DEVELOPMENT REPORT - Diarrhea DrugBy Caty Weaver
This is Steve Ember with the VOA Special English DEVELOPMENT REPORT.
Researchers in Peru have successfully used a new drug to treat children with diarrhea. The drug is called racecadotril [RAH-she-kuh-DO-tril]. It reportedly shortened the length of time children were sick and decreased the severity of the diarrhea.
Diarrhea is a common sickness. It affects twenty-five percent of the world's population each year. The sickness is not a major concern in industrial nations. But, it kills many people in developing countries.
The most common victims are children. Dennis Lang is a diarrhea expert for the National Institutes of Health near Washington. He says the sickness kills millions of children in countries like Bangladesh, India and Indonesia. He says it is also a major killer in areas of Africa and South American continents.
A number of diseases can cause diarrhea. They include cholera, rotavirus, shigella and typhoid fever. Diarrhea can also result from drinking impure water or eating unclean food. The major danger of diarrhea is that it severely reduces the amount of water, vitamins and minerals in the body. The main treatment of diarrhea is called oral rehydration therapy. Medical workers try to re-fill the body with water and the important nutrients it contains.
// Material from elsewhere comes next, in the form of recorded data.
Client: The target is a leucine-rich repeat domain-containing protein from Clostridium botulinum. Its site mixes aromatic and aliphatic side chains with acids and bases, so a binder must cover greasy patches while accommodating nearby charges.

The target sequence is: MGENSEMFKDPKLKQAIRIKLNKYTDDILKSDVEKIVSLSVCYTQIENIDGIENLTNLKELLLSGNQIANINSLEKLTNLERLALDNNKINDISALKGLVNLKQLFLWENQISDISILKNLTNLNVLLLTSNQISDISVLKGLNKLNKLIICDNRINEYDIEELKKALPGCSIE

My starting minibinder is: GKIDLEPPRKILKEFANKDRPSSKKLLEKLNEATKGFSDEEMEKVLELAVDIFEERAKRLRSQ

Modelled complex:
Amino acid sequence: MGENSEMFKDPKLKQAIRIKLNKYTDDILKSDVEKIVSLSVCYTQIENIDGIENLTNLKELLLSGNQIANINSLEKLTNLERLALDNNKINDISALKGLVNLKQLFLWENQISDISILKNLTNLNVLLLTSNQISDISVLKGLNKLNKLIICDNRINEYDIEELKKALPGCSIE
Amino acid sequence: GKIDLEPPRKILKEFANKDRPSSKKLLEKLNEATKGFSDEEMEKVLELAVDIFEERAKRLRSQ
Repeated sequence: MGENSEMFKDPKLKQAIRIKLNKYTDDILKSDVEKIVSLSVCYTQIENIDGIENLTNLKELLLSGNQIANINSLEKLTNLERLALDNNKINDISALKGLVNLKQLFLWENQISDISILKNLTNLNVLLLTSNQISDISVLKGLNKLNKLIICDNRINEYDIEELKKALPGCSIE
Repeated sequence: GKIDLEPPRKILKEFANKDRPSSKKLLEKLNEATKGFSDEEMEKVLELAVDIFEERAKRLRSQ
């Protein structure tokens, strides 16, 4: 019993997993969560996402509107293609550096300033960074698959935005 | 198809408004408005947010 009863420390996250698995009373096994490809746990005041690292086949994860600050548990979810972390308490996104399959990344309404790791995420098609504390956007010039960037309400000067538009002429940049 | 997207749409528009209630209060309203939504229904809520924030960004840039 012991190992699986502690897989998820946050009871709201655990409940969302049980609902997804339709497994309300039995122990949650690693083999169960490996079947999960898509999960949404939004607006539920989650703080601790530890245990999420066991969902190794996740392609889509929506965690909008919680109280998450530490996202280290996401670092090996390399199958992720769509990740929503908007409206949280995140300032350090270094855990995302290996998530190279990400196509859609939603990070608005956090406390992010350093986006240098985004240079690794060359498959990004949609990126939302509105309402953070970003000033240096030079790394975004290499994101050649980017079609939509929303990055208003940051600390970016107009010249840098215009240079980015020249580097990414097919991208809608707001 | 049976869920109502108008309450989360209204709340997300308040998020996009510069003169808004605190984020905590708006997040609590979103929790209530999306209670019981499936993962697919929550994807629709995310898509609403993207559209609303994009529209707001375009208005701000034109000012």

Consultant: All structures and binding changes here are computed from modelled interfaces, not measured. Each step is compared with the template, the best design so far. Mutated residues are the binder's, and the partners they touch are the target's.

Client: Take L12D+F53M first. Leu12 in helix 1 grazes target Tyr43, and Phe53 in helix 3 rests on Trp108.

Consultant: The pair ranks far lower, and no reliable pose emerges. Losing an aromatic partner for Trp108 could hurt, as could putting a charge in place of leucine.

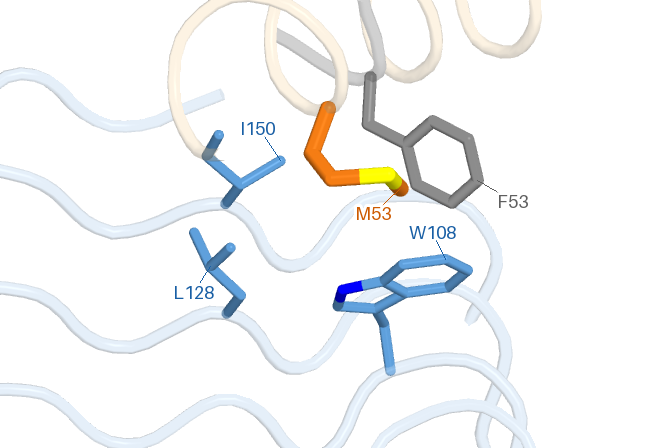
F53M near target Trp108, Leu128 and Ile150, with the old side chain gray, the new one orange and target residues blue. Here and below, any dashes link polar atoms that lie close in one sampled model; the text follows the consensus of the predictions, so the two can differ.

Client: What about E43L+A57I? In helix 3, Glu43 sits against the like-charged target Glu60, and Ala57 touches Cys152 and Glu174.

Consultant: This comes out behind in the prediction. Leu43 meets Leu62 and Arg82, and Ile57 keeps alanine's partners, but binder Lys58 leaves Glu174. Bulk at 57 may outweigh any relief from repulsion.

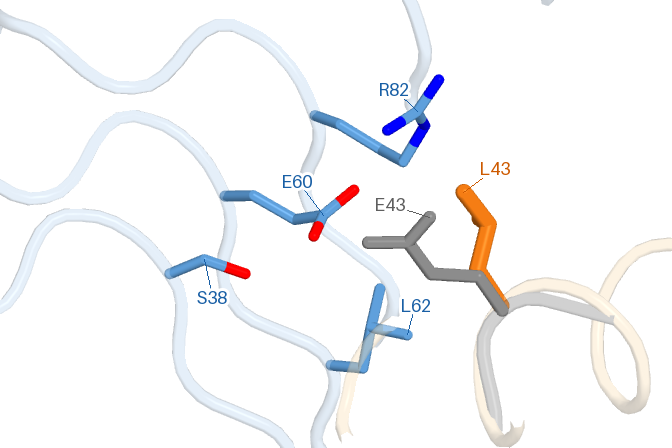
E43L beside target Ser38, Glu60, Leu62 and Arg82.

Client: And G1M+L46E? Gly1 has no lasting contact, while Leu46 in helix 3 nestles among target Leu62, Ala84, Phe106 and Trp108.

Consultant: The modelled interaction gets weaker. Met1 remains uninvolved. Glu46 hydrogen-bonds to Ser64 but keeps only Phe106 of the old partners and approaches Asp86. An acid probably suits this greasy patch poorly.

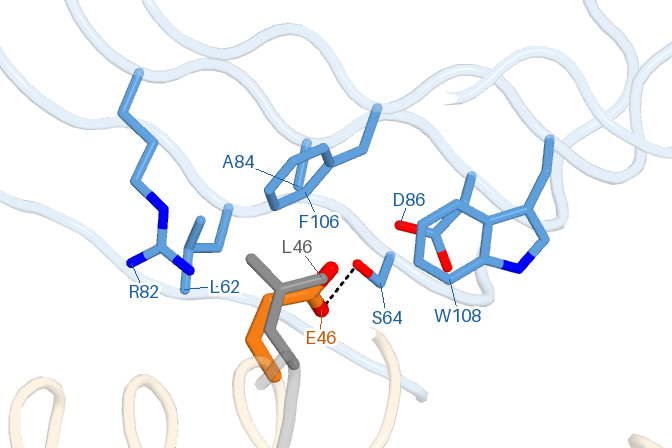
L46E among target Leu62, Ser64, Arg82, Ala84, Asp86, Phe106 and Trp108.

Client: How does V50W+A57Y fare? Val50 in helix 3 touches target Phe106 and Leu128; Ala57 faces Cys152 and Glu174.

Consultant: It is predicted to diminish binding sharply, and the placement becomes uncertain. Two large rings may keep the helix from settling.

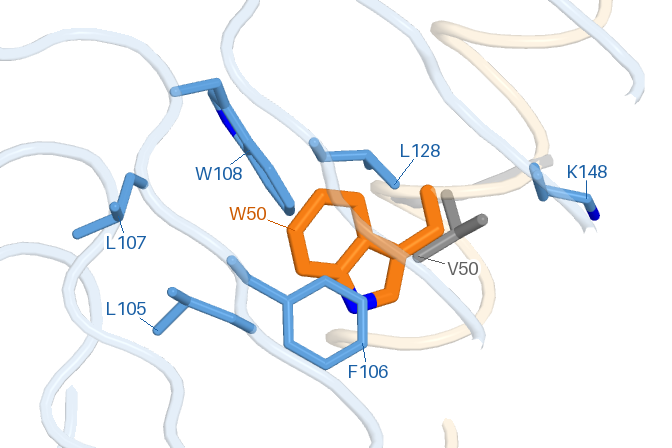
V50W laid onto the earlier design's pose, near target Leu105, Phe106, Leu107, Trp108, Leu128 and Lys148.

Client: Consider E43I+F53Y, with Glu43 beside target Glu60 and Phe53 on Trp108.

However, Eduardo Salazar-Lindo says oral rehydration therapy will work better if patients are given racecadotril at the same time. Doctor Salazar-Lindo is a children's doctor at a hospital in Lima. He led the research team that studied racecadotril.
Earlier studies in France had found the drug to be safe and effective for adults and children. But, the Peruvian team wanted to find out how the drug would affect children in developing nations. They usually have more severe cases of the sickness.
Doctor Salazar-Lindo reports that the children given racecadotril were sick for a shorter period of time. The diarrhea ended after a day compared to the two to three days for the children with diarrhea who did not receive the drug. Those given racecadotril also produced much less waste. More water and nutrients remained in their bodies as a result.
One-hundred-thirty-five young boys took part in the study in Peru. They were between three months and three years in age. The New England Journal of Medicine published the study.